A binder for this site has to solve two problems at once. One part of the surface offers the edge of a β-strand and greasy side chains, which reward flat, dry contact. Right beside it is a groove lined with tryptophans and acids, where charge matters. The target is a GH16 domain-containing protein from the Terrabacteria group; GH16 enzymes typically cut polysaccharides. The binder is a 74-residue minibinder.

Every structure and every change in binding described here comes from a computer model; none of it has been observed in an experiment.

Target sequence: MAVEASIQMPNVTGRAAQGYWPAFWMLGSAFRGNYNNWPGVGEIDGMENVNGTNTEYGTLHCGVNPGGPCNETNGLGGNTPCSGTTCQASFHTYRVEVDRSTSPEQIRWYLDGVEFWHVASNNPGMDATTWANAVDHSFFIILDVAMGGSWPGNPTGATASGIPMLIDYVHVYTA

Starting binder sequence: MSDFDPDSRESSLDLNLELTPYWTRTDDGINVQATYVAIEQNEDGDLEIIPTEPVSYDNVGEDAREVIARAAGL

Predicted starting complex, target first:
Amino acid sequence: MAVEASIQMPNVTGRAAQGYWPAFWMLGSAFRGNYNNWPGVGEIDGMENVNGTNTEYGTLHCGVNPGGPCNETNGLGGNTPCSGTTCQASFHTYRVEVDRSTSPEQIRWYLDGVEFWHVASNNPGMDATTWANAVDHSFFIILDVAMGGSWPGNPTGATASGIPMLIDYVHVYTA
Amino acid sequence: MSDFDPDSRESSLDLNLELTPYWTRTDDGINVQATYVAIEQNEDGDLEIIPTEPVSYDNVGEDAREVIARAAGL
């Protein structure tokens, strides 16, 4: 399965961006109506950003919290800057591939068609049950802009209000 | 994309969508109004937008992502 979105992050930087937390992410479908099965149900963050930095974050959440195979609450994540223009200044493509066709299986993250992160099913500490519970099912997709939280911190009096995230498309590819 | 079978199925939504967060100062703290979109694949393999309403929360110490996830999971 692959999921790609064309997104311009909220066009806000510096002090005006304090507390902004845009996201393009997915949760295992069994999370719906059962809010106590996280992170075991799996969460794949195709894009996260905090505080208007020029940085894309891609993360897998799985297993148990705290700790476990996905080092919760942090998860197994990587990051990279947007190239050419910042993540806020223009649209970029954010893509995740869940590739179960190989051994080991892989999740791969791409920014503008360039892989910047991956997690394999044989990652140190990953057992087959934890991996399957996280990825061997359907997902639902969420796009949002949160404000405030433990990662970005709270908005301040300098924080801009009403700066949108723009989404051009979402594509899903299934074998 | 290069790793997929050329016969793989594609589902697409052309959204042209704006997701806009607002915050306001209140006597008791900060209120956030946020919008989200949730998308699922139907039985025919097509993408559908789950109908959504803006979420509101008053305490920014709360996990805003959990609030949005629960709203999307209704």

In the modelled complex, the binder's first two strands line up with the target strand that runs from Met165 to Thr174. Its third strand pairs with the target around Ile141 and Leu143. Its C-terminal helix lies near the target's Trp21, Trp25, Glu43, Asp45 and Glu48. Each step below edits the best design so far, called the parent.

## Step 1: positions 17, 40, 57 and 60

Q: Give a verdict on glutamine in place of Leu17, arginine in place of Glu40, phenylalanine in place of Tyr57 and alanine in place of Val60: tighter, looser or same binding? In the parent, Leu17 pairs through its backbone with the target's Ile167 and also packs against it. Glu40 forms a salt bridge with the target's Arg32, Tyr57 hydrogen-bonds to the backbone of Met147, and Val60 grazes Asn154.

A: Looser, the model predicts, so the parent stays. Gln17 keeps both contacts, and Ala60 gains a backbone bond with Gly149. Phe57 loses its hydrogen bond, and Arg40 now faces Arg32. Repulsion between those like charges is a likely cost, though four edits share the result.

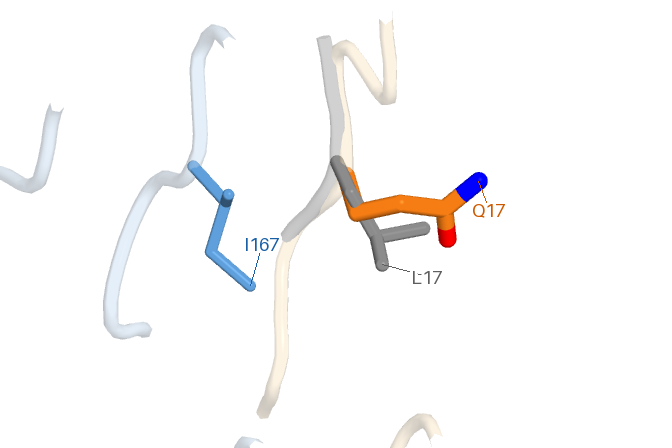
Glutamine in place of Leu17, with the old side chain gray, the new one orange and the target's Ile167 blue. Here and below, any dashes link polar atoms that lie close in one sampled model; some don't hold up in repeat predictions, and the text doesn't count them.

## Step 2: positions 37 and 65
--*--
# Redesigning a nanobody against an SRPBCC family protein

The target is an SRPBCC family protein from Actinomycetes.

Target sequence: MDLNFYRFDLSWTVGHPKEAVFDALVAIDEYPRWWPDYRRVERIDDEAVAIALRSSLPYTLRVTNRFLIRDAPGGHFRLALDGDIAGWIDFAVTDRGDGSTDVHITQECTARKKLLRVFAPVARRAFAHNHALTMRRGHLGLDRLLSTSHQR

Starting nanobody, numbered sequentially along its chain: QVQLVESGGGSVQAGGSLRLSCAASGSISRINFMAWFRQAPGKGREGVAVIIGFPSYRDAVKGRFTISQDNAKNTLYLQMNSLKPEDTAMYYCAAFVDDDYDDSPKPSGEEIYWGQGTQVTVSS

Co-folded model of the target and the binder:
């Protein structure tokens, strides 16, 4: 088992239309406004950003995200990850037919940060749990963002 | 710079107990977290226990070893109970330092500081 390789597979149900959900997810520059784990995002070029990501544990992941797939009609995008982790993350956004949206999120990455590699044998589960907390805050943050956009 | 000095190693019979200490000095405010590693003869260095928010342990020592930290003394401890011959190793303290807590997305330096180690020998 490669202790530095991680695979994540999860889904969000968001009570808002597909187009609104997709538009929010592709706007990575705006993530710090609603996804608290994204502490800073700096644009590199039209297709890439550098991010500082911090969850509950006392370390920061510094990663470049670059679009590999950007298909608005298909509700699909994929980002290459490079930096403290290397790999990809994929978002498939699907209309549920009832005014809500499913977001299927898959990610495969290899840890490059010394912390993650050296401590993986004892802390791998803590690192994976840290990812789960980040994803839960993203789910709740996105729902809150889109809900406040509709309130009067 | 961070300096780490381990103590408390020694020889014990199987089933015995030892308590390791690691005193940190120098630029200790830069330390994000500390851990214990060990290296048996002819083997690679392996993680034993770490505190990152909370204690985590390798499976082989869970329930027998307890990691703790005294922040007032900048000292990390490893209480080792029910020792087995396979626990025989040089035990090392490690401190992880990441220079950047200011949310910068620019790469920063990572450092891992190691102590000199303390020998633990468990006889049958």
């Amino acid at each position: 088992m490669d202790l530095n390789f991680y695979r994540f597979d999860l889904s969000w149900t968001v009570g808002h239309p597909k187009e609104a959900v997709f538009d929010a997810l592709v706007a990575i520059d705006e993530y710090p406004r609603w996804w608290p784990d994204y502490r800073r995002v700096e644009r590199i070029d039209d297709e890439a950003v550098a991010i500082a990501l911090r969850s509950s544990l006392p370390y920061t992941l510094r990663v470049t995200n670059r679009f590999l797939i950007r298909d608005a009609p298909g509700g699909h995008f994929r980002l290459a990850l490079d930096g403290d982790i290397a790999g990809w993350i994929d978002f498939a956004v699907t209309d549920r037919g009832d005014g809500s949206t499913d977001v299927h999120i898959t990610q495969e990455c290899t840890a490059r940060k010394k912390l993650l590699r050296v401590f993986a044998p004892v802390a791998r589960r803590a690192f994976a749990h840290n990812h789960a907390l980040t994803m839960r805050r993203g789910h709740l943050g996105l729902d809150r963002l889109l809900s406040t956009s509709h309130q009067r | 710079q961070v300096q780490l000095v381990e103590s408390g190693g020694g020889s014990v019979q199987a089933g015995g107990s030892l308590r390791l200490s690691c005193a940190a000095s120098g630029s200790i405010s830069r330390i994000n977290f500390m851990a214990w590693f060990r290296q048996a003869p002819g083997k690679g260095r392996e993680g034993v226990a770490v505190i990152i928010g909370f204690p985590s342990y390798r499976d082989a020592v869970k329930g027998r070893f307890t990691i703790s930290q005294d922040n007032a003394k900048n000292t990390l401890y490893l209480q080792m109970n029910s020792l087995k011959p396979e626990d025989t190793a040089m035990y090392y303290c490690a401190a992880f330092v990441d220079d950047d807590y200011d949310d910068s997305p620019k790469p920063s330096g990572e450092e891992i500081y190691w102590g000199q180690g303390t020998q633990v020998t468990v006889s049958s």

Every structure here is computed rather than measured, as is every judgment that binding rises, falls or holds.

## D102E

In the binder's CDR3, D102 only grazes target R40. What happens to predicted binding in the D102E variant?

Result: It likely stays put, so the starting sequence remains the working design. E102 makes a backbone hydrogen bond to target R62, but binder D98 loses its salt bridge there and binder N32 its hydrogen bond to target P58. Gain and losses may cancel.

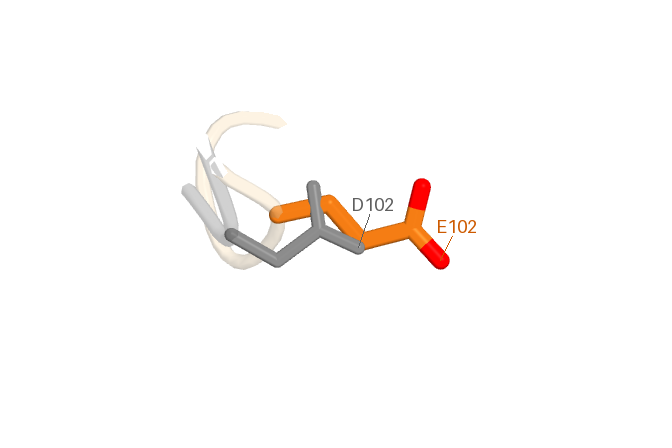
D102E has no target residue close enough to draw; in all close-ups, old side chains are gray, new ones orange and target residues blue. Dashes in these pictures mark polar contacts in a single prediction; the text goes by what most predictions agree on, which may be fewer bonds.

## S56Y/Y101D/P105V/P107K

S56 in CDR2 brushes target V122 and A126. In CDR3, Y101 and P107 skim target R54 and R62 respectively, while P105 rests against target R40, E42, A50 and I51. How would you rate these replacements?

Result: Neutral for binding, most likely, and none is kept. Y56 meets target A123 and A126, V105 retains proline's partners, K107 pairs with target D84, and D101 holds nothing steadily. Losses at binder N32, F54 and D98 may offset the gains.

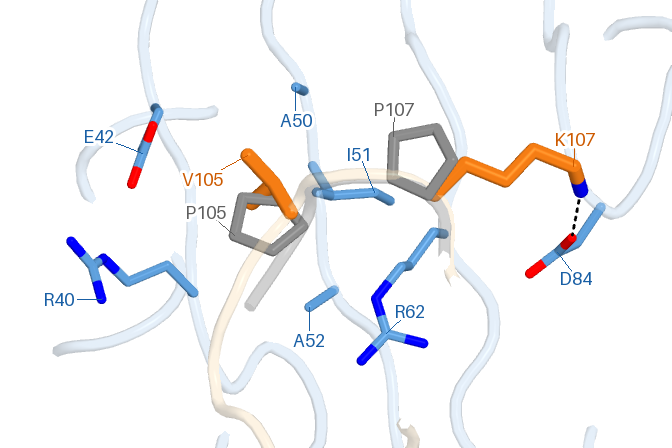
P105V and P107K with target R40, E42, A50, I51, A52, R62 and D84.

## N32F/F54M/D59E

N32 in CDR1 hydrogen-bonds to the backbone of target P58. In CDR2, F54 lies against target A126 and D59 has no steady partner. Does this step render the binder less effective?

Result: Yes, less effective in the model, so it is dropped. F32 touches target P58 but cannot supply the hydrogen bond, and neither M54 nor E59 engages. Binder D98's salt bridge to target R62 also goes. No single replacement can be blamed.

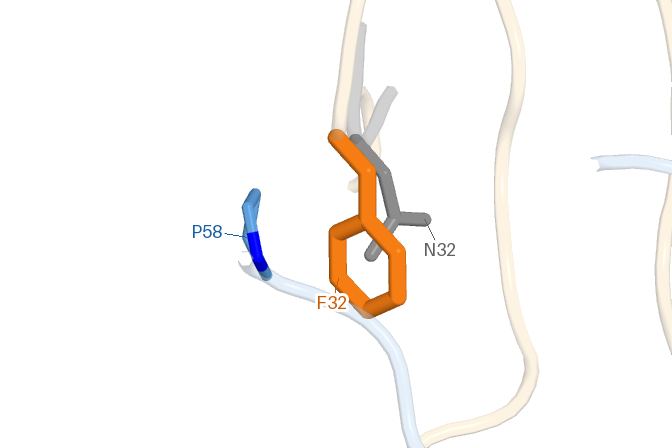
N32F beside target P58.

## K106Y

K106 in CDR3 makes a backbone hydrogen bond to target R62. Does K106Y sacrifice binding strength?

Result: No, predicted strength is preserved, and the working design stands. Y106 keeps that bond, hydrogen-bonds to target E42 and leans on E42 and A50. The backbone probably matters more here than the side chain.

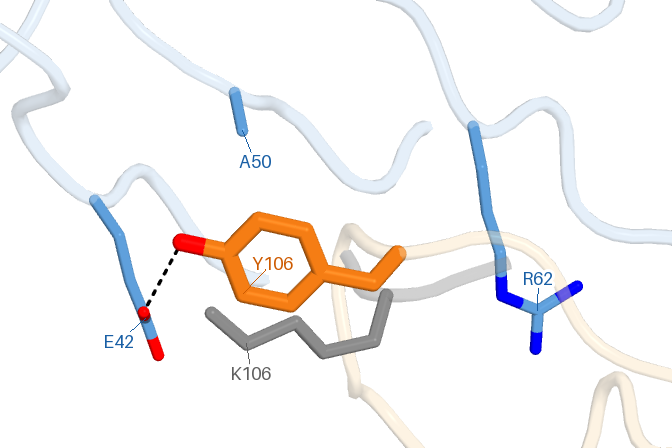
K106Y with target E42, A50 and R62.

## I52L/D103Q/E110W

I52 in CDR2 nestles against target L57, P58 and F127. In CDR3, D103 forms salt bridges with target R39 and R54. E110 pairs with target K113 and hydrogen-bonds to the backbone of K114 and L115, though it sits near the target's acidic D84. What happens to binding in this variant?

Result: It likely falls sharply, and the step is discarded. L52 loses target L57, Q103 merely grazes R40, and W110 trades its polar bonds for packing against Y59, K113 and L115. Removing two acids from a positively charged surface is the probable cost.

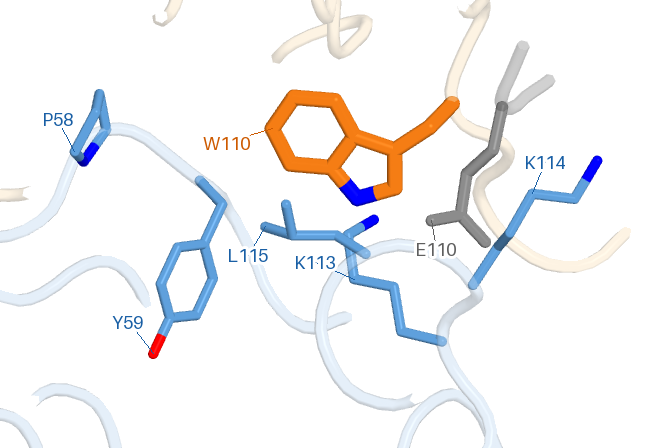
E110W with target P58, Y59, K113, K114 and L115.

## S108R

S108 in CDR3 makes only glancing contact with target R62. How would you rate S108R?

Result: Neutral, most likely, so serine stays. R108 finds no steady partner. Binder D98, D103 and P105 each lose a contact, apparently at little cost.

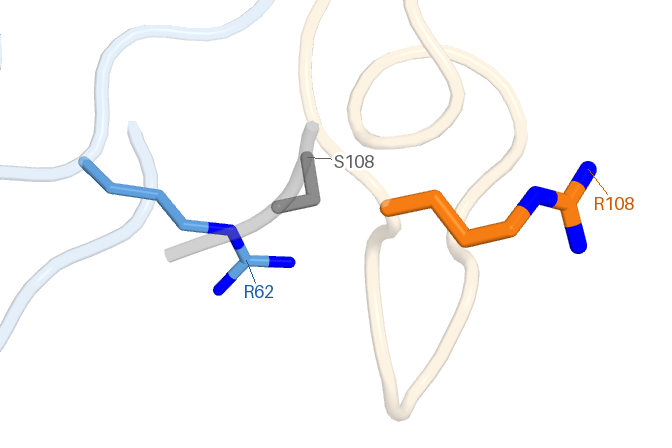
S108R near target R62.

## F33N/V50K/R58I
--*--
Of all the entries above, output exactly the lines between the one holding "P105V and P107K" and the one holding "N32 in CDR1", inclusive.

P105V and P107K with target R40, E42, A50, I51, A52, R62 and D84.

## N32F/F54M/D59E

N32 in CDR1 hydrogen-bonds to the backbone of target P58. In CDR2, F54 lies against target A126 and D59 has no steady partner. Does this step render the binder less effective?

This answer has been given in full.